Following additional discussion and consideration, the Network’s Leadership Council has unanimously voted to amend its position on the Administration’s proposed Emergency Assistance reform.  It continues to unequivocally support the shift of resources to support “housing first” as the solution to homelessness.  At the same time, the Network urges the Legislature to amend the  Administration’s proposal to include necessary improvements and safeguards.   Suggested changes are those already expressed by Citizens’ Housing and Planning Association (CHAPA) in a letter to the legislature.   Click here to read it.  The major points can be summarized as follows:

1) Raise the maximum yearly housing assistance a family may receive under the program to reflect market conditions;
2) Clarify that each family will receive reliable and effective supportive services;
3) Structure the program eligibility to avoid disincentives to families raising income whenever possible;
4) Ensure that families without a roof over their heads are sheltered until they find an apartment using the new program; and
5) Add language that prevents families that have followed their housing stabilization plans or have a disability from being denied access to shelter due to unsuccessful participation in the new program.

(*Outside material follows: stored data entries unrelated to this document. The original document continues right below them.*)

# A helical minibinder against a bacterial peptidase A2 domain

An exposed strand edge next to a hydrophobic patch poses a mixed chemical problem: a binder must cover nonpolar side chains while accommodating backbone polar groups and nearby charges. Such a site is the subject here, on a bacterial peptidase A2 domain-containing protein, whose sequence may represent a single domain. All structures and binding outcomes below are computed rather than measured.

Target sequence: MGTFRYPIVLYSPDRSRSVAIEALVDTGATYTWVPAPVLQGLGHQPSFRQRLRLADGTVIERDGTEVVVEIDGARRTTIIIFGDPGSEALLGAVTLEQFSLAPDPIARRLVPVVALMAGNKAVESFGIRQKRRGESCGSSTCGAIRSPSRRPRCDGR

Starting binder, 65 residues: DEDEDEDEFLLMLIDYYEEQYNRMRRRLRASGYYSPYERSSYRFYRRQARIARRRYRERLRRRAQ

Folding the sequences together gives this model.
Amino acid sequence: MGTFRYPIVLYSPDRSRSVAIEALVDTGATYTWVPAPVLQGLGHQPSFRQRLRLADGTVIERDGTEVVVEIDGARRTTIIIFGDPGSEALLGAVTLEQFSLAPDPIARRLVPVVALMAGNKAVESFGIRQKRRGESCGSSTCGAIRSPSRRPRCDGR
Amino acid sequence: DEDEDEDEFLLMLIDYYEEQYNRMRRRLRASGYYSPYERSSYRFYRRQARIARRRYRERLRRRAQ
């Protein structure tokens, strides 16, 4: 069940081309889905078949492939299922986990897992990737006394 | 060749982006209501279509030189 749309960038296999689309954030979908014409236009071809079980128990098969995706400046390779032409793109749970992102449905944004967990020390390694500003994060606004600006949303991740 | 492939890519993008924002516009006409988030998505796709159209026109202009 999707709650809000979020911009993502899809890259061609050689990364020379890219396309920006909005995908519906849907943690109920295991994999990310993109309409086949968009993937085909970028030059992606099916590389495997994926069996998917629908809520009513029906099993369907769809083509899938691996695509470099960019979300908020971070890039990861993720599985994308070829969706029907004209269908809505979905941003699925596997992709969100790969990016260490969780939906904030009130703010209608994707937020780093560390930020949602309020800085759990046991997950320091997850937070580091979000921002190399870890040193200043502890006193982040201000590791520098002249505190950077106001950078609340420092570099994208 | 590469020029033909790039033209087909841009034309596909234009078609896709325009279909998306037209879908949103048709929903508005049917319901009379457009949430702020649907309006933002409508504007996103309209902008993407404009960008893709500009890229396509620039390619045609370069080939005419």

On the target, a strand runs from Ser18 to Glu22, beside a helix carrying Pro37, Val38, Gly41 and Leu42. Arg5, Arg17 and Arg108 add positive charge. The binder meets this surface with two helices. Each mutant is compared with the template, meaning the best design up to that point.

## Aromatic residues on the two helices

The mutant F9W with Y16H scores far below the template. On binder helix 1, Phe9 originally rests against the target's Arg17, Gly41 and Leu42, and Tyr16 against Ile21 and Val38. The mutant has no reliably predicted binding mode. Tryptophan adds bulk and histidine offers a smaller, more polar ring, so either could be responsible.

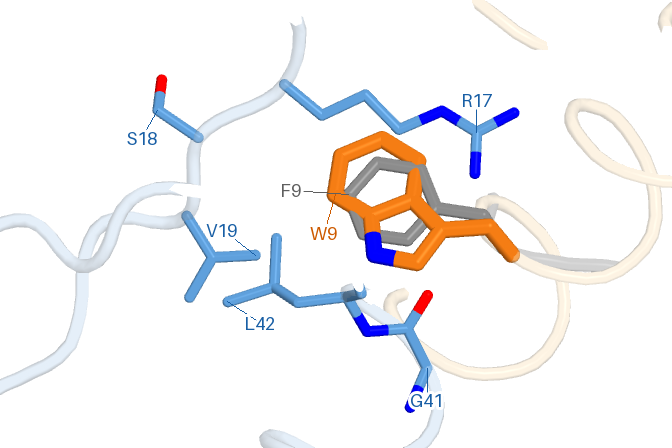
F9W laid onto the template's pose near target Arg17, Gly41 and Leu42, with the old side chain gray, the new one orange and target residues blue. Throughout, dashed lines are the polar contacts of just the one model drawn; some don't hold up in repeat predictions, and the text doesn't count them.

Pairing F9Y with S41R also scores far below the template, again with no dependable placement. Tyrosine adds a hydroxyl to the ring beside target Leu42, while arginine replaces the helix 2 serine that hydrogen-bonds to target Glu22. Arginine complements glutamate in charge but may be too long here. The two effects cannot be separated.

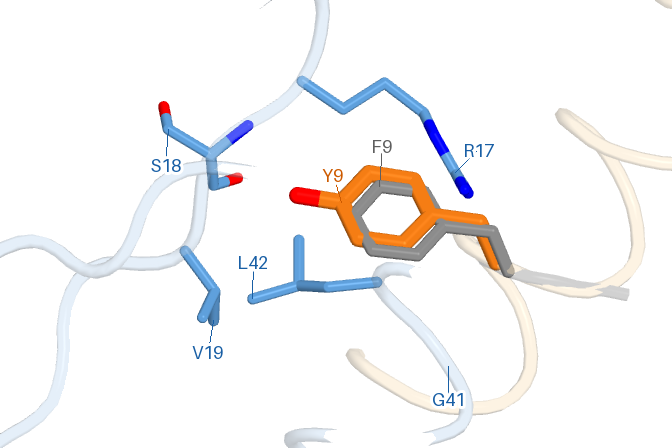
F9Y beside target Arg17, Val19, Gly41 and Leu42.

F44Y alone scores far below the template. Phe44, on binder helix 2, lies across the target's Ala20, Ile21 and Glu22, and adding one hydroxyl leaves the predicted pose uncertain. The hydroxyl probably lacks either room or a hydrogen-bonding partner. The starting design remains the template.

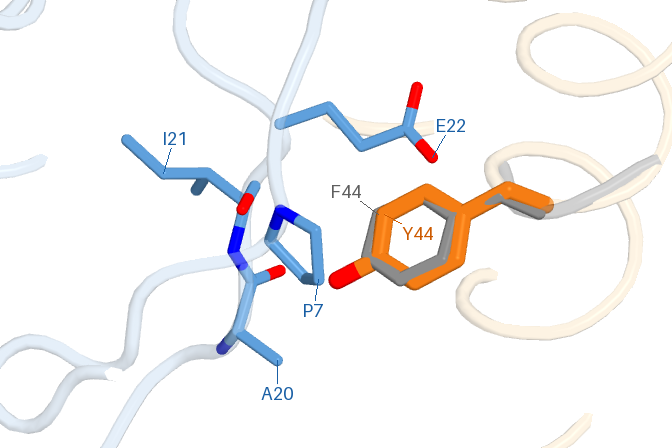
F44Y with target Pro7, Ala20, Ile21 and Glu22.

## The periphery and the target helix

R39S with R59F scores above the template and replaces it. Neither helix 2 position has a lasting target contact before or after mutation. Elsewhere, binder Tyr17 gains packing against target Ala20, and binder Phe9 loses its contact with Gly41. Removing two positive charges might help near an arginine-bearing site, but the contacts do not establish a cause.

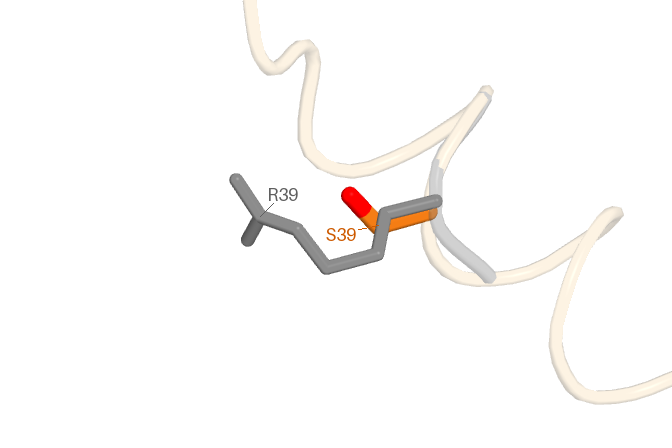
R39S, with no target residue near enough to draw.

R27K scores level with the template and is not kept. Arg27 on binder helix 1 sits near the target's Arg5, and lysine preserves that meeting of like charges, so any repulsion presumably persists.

The Network would also like to especially emphasize the need for sufficiently funded support services in order to ensure a case manager/family ratio that allows for meaningful support and housing stabilization for families.

A special thank you to Massachusetts Law Reform Institute and Massachusetts Coalition for the Homeless for their advocacy and taking the time to meet with the Network and share their perspectives.  Thanks also to CHAPA for their advocacy.  And thanks to Network members who continue to build this network with their commitment to making it true to its goals.

Network leaders are meeting with Representative Stephen Kulik (Franklin County and vice-chair of the House Ways and Means Committee) today.  We look forward to bringing the Network’s own advocacy to the Legislature’s table.